But SHIELD's never going to find her on Avalon.
SHIELD's not what I'm worried about. Magneto doesn't need another bendy-toy. We're getting her well out of harm's way before she can get caught in the crossfire of whatever he's planning to start. Out of the country, off the continent, and under the radar.
So . . . where? She checked Velocity's heading. West . . . back to Japan?
Back to Japan, Logan affirmed.
To the monastery, where you took Rogue?
She felt him chuckle, though his expression didn't change. There's a plan. No . . . the monks are peaceful people, which is all well and good in a perfect world, but if SHIELD ever finds her they're not going to be able to do jack to stop them taking her. She needs the protection of somebody who can stand up to Nick Fury.
And let me guess . . . you know a guy.
I know a lot of people.
"You're talking," Laura accused them, her voice hostile and suspicious.

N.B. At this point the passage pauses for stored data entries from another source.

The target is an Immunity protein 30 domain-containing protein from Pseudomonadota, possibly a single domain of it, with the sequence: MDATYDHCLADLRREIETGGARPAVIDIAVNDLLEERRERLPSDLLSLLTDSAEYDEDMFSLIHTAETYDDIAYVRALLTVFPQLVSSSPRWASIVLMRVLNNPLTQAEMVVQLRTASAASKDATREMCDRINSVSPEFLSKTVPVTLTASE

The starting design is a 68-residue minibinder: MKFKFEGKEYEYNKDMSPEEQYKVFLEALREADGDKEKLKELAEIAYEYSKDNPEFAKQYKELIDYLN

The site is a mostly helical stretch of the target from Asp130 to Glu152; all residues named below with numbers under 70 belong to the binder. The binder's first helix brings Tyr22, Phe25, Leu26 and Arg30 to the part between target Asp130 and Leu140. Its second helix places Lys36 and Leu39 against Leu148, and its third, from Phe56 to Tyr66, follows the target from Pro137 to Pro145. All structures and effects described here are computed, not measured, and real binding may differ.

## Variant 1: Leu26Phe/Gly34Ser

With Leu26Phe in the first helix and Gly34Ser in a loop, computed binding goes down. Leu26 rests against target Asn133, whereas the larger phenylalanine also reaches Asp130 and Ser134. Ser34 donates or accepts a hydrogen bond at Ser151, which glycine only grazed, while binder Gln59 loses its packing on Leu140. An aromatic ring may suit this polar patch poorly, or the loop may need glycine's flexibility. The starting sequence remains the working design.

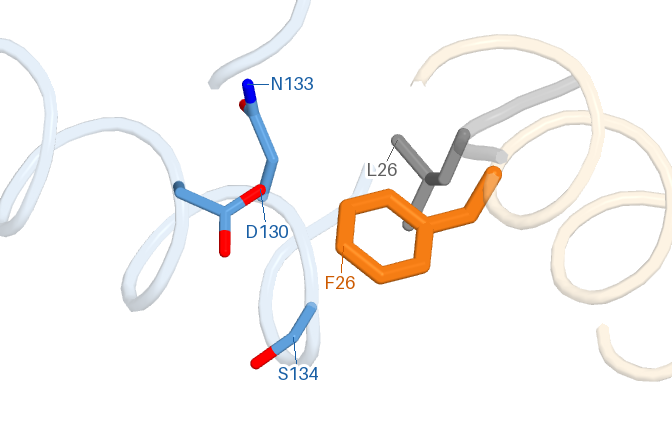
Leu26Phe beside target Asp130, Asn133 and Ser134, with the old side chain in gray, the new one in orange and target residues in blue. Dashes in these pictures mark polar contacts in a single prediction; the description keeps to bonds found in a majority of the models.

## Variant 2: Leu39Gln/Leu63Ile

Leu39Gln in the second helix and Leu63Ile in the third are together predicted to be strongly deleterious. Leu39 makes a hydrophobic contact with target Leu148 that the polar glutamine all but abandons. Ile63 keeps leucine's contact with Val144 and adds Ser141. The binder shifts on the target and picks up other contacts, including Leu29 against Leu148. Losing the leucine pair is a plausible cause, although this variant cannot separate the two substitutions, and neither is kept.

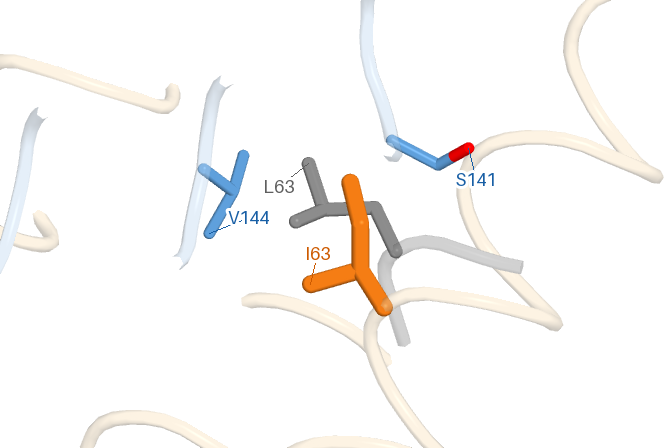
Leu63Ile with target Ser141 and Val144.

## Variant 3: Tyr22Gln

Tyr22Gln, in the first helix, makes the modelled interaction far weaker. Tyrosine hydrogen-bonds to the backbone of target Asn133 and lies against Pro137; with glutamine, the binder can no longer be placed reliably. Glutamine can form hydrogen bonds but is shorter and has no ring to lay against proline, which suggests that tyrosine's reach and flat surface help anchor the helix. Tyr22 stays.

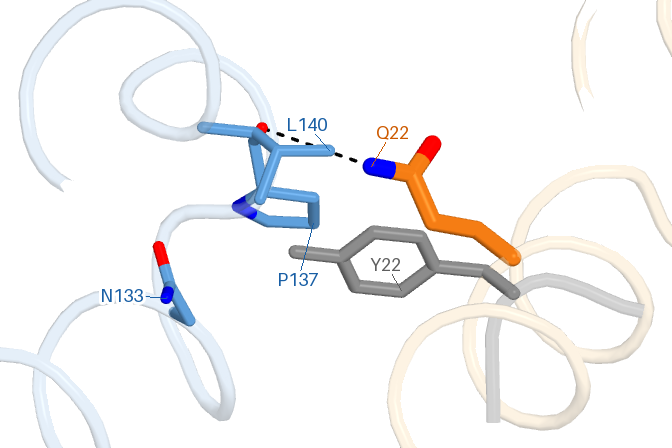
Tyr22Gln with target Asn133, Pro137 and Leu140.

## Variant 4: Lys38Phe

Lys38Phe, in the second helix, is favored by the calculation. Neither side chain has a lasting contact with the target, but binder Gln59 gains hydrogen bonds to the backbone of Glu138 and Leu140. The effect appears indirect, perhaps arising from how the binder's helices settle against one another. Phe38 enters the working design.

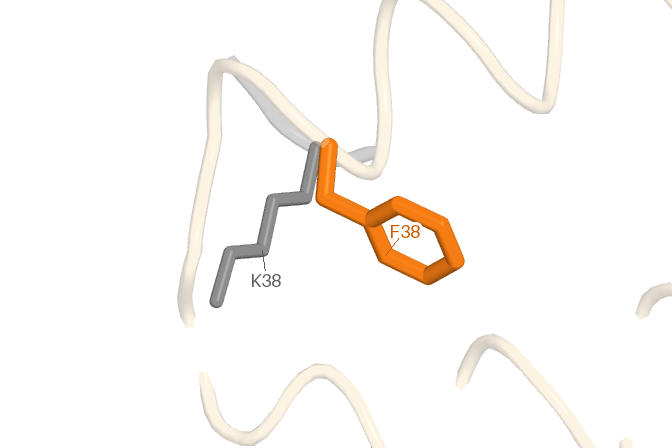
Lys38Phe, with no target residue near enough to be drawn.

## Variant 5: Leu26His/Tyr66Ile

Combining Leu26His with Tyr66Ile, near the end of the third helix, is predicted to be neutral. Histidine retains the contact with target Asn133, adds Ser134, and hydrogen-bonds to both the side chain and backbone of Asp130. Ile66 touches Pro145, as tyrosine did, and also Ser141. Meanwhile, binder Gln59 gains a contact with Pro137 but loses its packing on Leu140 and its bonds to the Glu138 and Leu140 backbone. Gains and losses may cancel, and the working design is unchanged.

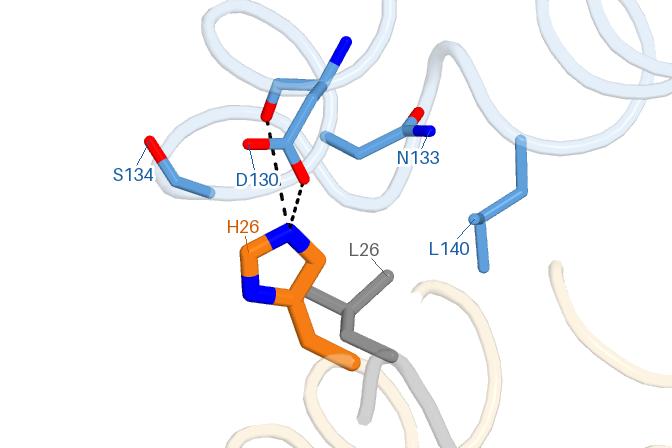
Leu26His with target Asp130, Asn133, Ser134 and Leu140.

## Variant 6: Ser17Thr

Jean swung around, embarrassed. "I'm sorry . . . I forgot my manners. We were just talking about where we're going next."
"How's your Japanese?" Logan asked her.
"I don't speak Japanese."
He hmphed, amused.
"Only Spanish, Arabic, Korean, Mandarin, and Farsi."
Logan turned around and half stared, half glared at her. Jean knew, from years of living in the same household, that he was comfortable in French, German, Japanese and Russian—the languages of world wars and cold wars, a generation or more ago. Laura had been bred and trained for another age, and in it, her skills trumped his.
"Well, you might want to start, because we're headed for Tokyo." He turned back to the flight controls, annoyed at being shown up. Jean couldn't help smiling at his displeasure—it wasn't often he was beaten at anything, and she had a feeling it might be good for him. Laura caught the smile and watched it, her head cocked sideways in mingled suspicion and curiosity.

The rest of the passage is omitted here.